This post arises from the happy coincidence of two books I have been reading recently, books which, at first sight, don’t seem to have much in common. The first is Maya Angelou’s “See How The Caged Bird Sings.” We discussed it this morning at the monthly Birmingham Feminist Book Club. Part of a wide-ranging discussion revolved around literature as a means of self understanding, this arising from Angelou’s won discussion in her book of what reading the classics of English literature, and especially, Shakespeare, meant to her, and how she was able, by engaging with the texts, to make sense of her own experience.

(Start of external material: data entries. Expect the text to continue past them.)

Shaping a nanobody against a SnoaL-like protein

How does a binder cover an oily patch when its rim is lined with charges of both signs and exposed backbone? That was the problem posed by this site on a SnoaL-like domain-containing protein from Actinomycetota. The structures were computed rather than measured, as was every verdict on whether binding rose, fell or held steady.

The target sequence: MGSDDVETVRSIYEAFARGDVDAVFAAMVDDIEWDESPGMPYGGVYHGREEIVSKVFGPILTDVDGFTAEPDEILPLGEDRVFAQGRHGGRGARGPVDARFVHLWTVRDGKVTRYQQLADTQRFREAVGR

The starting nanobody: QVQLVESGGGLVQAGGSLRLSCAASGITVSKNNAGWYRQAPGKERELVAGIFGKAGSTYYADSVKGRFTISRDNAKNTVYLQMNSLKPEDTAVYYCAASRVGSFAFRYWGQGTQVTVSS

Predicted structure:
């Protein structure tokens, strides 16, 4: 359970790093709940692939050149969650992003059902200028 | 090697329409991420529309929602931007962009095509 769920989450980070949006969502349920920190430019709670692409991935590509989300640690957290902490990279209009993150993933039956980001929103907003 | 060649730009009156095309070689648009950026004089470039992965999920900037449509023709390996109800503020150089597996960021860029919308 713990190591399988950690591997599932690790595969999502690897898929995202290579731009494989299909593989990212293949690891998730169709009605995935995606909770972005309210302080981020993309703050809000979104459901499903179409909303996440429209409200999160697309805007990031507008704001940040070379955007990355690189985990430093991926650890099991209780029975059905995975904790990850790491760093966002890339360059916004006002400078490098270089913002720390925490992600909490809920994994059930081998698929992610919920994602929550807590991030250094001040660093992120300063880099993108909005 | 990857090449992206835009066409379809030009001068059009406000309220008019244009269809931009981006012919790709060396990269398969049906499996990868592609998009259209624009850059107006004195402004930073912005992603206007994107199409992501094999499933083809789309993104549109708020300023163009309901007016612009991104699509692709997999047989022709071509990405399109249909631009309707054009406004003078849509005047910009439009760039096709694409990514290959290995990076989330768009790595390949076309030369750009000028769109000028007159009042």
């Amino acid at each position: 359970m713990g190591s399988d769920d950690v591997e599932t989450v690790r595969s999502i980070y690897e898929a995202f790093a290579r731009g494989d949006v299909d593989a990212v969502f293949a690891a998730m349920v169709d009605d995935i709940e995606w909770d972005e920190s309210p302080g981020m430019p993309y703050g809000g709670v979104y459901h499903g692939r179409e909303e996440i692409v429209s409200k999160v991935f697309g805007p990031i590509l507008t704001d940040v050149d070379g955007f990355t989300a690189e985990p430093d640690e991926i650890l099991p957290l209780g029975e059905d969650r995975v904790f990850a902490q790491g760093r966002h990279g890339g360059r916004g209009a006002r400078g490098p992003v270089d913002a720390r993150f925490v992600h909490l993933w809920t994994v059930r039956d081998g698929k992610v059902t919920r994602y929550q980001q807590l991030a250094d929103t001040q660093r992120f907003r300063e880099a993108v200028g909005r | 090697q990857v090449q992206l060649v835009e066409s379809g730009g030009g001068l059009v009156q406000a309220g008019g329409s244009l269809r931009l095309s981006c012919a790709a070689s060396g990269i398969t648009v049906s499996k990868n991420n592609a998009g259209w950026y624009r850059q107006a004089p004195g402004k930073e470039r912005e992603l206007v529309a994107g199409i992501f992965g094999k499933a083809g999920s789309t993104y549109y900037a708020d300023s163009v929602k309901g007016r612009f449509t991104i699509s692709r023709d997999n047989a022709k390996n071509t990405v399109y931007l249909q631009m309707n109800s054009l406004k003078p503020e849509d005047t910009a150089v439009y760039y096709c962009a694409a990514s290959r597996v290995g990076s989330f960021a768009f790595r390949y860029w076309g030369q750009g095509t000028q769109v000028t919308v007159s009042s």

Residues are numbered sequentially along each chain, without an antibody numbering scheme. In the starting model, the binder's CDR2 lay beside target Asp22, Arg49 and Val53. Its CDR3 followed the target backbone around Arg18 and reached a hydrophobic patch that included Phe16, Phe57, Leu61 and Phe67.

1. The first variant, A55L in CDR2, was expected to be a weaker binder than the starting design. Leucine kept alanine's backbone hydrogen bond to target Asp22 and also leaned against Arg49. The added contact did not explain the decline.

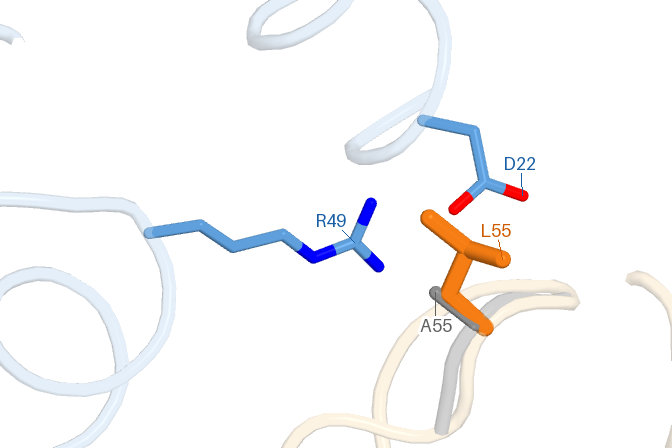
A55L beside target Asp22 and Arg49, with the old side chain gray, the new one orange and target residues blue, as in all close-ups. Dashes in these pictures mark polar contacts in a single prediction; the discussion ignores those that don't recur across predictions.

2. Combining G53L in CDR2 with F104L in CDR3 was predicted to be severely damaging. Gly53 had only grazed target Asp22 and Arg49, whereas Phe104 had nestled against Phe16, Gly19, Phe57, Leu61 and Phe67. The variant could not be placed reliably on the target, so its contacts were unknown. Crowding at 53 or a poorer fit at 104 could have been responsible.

This was a concept that was made real for me a couple of years ago when I was a volunteer buddy for a Community Interest Company that worked with adults experiencing mental health difficulties, in particular by encouraging them to read literature and sharing their experiences. To get a flavour of what they did I was invited to attend one of the meetings. We were reading Rose Tremain’s novel The Road Home. The group consisted of people of varying ages, many of whom lived in considerable isolation, an isolation made worse by anxiety and phobias. Some of them only left the house for the weekly meeting in a local library. Most of them had little experience of serious reading. From the discussion, however, it became clear that the book was opening doors for them and all of them were able to use the text to make sense of their own lives, at the same times bringing their won experiences to bear in interpreting the text. As they talked they gave me new insights into the book. This experience was both illuminating and humbling.
These experiences and thoughts are particularly relevant to the other book I have been reading. This is an anthology called Identity, whose contributors all attended the recent Eroticon conference. I have to declare an interest. I was one of the contributors. But that is now why I am writing about it. The content is pretty eclectic, some of it personal reminiscence, and painful reminiscence at that, some of it fantasy, some of it opinion, some of it seriously hot, you know, the stuff you read one handed. And then there was Meg-John Barker’s piece on erotic fiction as means of self understanding which got me reflecting again on my own identity, or in this case my sexual identity and what it means to me. This short essay was in my head as I read the other pieces and enriched my reading experience. This really is as a wonderful anthology and I can’t recommend it highly enough.
Erotic fiction has changed my life. I really don’t know why, one day in 2012, I felt the urge tio write a story about a carer in a elderly person’s home who has a relationship with a gay man whose carer he is. Other stories followed. I went online, I set up a Twitter account, I read voraciously, I discovered Eroticon and became part of a community. And a new Eve emerged, an Eve who is kinky, bisexual, who is proud to know sex workers she can call friends, an Eve committed to the freeest possible expression of human sexuality (subject to consent). In short an Eve I could not have imagined even existed only 6 years ago. It is through erotic literature that I have discovered what was previously latent, and been able to articulate it.
The main protagonist of my first story was Eric, an Oxford graduate who had been jailed for “gross indecency” in the dark days before 1967 and who experienced late sexual joy with a younger man. I killed him off at the end as the younger man had to move on and make his own way as a gay man in a different age, but acutely aware of the debt gay men, indeed all of us who are in some way not heteronormative, owe to those who suffered for daring to be different. I made sure, however, that Eric died happy, at peace with himself. I knew then that I owed him that. I know now that I owe him much more.